──────── STORED DATA ────────
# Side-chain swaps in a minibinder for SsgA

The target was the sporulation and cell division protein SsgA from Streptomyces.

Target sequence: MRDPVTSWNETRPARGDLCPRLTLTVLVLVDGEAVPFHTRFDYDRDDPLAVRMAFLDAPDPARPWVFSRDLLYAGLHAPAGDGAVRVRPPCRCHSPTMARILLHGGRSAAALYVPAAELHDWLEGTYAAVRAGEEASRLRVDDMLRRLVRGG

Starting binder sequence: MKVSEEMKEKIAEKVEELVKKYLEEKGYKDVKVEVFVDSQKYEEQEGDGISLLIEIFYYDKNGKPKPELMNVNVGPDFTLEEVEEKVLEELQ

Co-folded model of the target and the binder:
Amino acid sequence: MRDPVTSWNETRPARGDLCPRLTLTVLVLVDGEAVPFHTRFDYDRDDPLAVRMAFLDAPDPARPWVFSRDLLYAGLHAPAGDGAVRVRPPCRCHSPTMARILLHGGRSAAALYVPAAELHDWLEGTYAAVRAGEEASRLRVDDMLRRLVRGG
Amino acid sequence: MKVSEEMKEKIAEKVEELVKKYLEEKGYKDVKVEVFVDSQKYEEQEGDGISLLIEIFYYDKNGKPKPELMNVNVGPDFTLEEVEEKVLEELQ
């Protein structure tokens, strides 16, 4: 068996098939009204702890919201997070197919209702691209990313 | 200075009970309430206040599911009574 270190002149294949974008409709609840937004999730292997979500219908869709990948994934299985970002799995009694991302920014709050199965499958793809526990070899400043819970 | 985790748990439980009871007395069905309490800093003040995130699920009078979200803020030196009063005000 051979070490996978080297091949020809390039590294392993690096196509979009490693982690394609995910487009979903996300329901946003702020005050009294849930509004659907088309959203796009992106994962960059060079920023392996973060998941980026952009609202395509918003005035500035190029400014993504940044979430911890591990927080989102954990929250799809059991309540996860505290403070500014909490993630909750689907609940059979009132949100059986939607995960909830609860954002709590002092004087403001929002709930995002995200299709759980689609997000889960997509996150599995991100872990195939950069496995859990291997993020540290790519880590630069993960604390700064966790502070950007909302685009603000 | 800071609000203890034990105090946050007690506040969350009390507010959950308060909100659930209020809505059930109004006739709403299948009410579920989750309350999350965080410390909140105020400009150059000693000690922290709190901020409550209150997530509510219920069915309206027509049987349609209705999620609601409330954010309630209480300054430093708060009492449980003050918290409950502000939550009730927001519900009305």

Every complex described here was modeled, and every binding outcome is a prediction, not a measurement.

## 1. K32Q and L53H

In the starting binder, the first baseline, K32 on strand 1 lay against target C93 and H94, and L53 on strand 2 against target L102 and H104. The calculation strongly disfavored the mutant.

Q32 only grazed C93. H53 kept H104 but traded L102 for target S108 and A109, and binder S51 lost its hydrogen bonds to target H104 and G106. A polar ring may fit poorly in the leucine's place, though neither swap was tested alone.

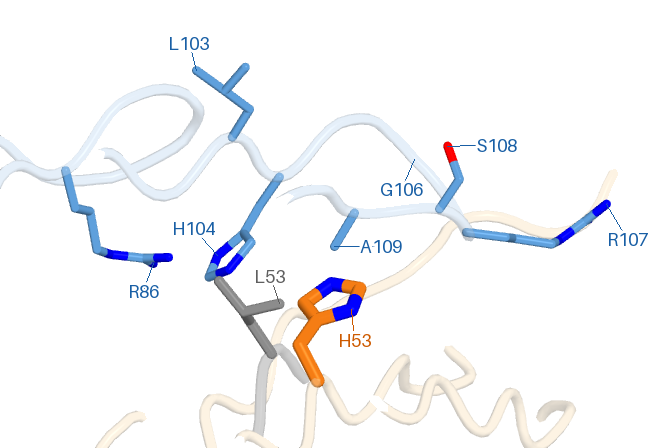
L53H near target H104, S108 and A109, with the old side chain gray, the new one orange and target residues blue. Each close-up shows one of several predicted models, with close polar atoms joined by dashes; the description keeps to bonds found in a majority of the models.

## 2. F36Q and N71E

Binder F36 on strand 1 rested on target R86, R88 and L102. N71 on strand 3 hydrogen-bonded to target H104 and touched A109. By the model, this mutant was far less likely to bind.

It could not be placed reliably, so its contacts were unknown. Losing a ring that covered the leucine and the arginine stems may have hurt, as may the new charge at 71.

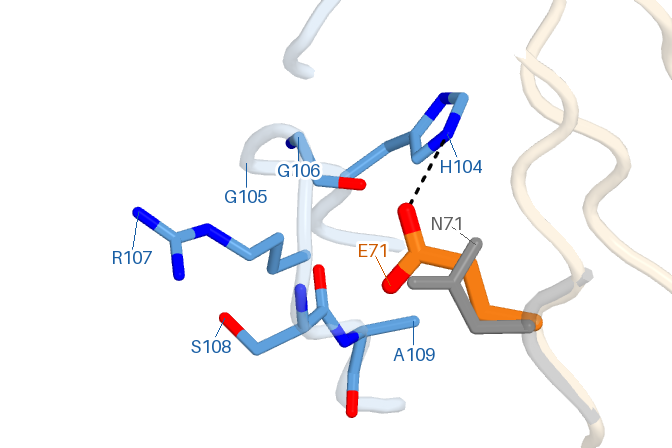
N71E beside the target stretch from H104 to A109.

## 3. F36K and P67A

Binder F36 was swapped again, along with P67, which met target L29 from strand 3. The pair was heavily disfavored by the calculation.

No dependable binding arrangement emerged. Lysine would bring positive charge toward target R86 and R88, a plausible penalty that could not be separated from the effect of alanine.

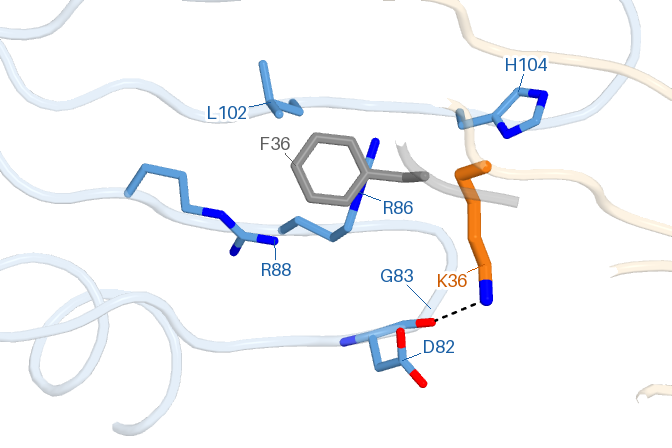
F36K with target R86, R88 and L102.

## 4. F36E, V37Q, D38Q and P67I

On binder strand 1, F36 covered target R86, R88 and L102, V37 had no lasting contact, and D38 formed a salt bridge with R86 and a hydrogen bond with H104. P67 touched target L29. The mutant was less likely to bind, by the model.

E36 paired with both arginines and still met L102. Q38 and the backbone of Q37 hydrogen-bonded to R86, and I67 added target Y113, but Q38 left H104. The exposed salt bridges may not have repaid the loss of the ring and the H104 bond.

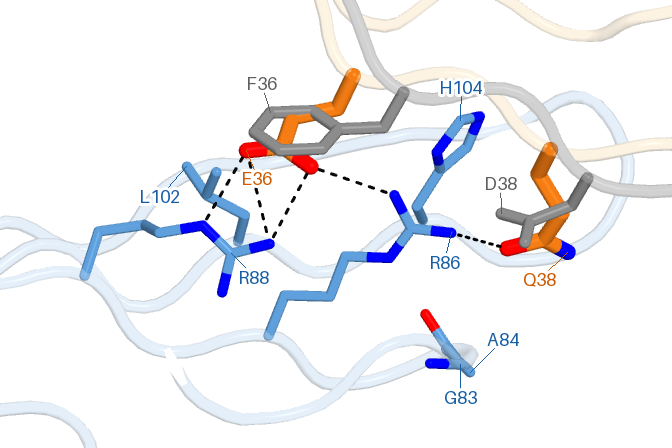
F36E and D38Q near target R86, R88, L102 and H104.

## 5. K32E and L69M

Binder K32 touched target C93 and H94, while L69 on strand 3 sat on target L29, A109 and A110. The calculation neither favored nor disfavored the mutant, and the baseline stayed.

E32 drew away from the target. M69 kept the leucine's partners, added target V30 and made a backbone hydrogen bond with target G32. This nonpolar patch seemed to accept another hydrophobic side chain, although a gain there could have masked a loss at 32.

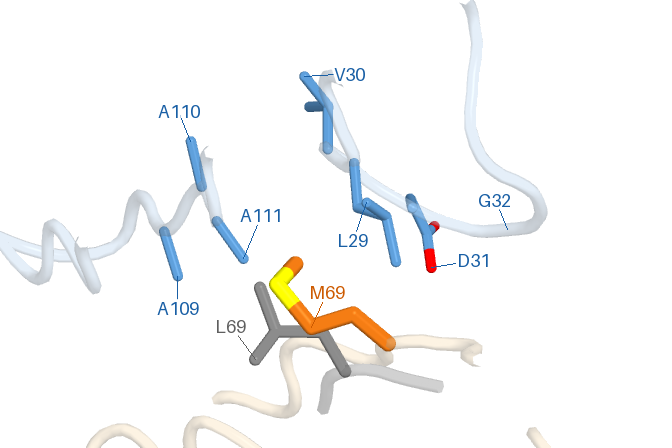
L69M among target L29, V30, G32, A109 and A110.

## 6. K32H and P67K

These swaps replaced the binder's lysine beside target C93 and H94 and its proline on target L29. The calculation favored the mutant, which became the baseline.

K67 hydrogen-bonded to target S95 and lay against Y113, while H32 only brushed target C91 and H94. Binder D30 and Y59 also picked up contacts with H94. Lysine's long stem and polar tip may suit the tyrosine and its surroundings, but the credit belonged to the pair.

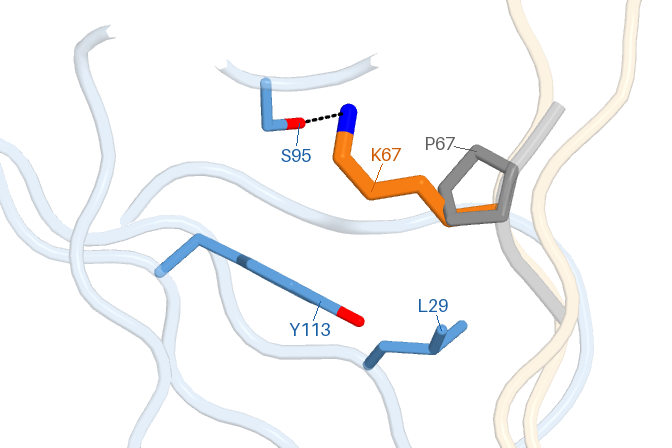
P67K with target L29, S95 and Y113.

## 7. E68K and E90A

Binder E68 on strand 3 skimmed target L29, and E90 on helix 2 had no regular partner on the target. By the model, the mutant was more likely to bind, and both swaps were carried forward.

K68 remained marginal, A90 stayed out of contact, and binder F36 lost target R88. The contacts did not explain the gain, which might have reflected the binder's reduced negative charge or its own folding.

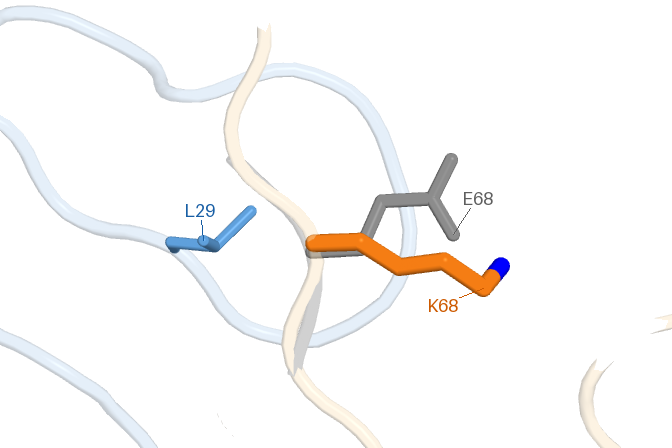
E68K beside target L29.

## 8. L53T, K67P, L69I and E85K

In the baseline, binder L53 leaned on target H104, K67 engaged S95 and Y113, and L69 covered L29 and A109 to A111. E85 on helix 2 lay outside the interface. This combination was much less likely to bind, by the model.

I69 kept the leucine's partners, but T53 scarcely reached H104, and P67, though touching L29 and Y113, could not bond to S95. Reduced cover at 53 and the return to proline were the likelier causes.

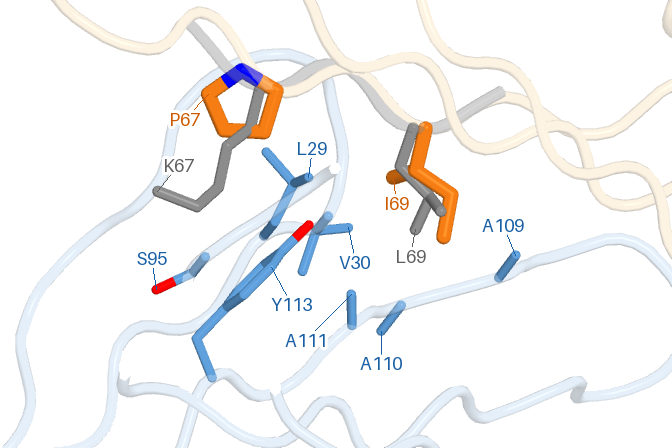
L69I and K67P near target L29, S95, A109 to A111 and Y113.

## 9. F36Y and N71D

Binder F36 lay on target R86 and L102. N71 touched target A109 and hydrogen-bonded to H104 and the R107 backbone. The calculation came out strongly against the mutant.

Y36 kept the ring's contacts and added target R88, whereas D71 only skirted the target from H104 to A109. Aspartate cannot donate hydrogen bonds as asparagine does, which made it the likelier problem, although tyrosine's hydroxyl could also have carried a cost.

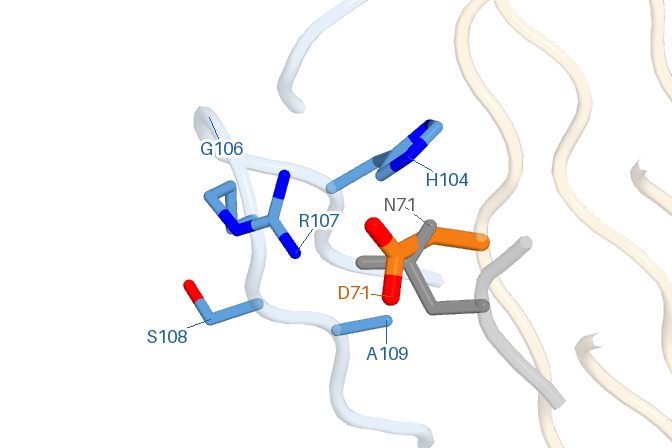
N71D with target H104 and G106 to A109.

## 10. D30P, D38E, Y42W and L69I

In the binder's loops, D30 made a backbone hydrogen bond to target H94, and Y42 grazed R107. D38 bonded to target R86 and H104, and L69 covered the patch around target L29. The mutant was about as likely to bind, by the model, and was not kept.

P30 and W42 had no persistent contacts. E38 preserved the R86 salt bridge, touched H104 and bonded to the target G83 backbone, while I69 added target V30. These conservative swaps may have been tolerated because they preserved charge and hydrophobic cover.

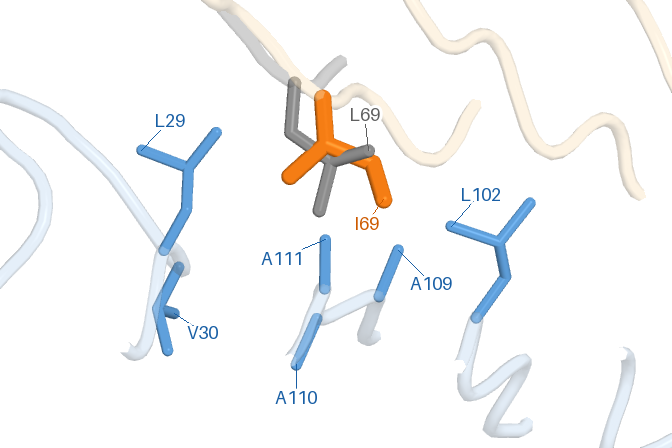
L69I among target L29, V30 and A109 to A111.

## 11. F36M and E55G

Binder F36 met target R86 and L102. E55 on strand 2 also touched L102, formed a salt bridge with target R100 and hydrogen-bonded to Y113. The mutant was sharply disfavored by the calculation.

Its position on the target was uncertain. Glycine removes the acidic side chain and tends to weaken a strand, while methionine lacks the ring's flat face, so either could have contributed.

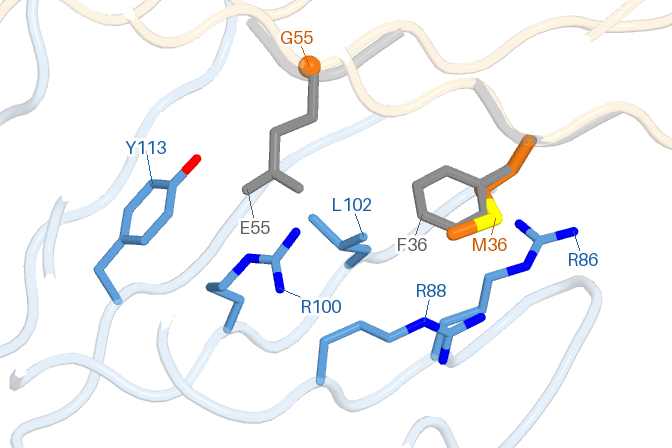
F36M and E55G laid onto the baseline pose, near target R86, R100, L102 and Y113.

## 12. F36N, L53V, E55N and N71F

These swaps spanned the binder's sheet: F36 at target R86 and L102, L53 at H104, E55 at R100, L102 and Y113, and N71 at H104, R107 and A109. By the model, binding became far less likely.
────────
TASK TO CARRY OUT:
Starting at the line above that holds "K68 remained marginal, A90", return each line up to and including the one that holds "## 11. F36M and E55G", exactly as written, minus any pictures.

EXERCISE ANSWER:
K68 remained marginal, A90 stayed out of contact, and binder F36 lost target R88. The contacts did not explain the gain, which might have reflected the binder's reduced negative charge or its own folding.

E68K beside target L29.

## 8. L53T, K67P, L69I and E85K

In the baseline, binder L53 leaned on target H104, K67 engaged S95 and Y113, and L69 covered L29 and A109 to A111. E85 on helix 2 lay outside the interface. This combination was much less likely to bind, by the model.

I69 kept the leucine's partners, but T53 scarcely reached H104, and P67, though touching L29 and Y113, could not bond to S95. Reduced cover at 53 and the return to proline were the likelier causes.

L69I and K67P near target L29, S95, A109 to A111 and Y113.

## 9. F36Y and N71D

Binder F36 lay on target R86 and L102. N71 touched target A109 and hydrogen-bonded to H104 and the R107 backbone. The calculation came out strongly against the mutant.

Y36 kept the ring's contacts and added target R88, whereas D71 only skirted the target from H104 to A109. Aspartate cannot donate hydrogen bonds as asparagine does, which made it the likelier problem, although tyrosine's hydroxyl could also have carried a cost.

N71D with target H104 and G106 to A109.

## 10. D30P, D38E, Y42W and L69I

In the binder's loops, D30 made a backbone hydrogen bond to target H94, and Y42 grazed R107. D38 bonded to target R86 and H104, and L69 covered the patch around target L29. The mutant was about as likely to bind, by the model, and was not kept.

P30 and W42 had no persistent contacts. E38 preserved the R86 salt bridge, touched H104 and bonded to the target G83 backbone, while I69 added target V30. These conservative swaps may have been tolerated because they preserved charge and hydrophobic cover.

L69I among target L29, V30 and A109 to A111.

## 11. F36M and E55G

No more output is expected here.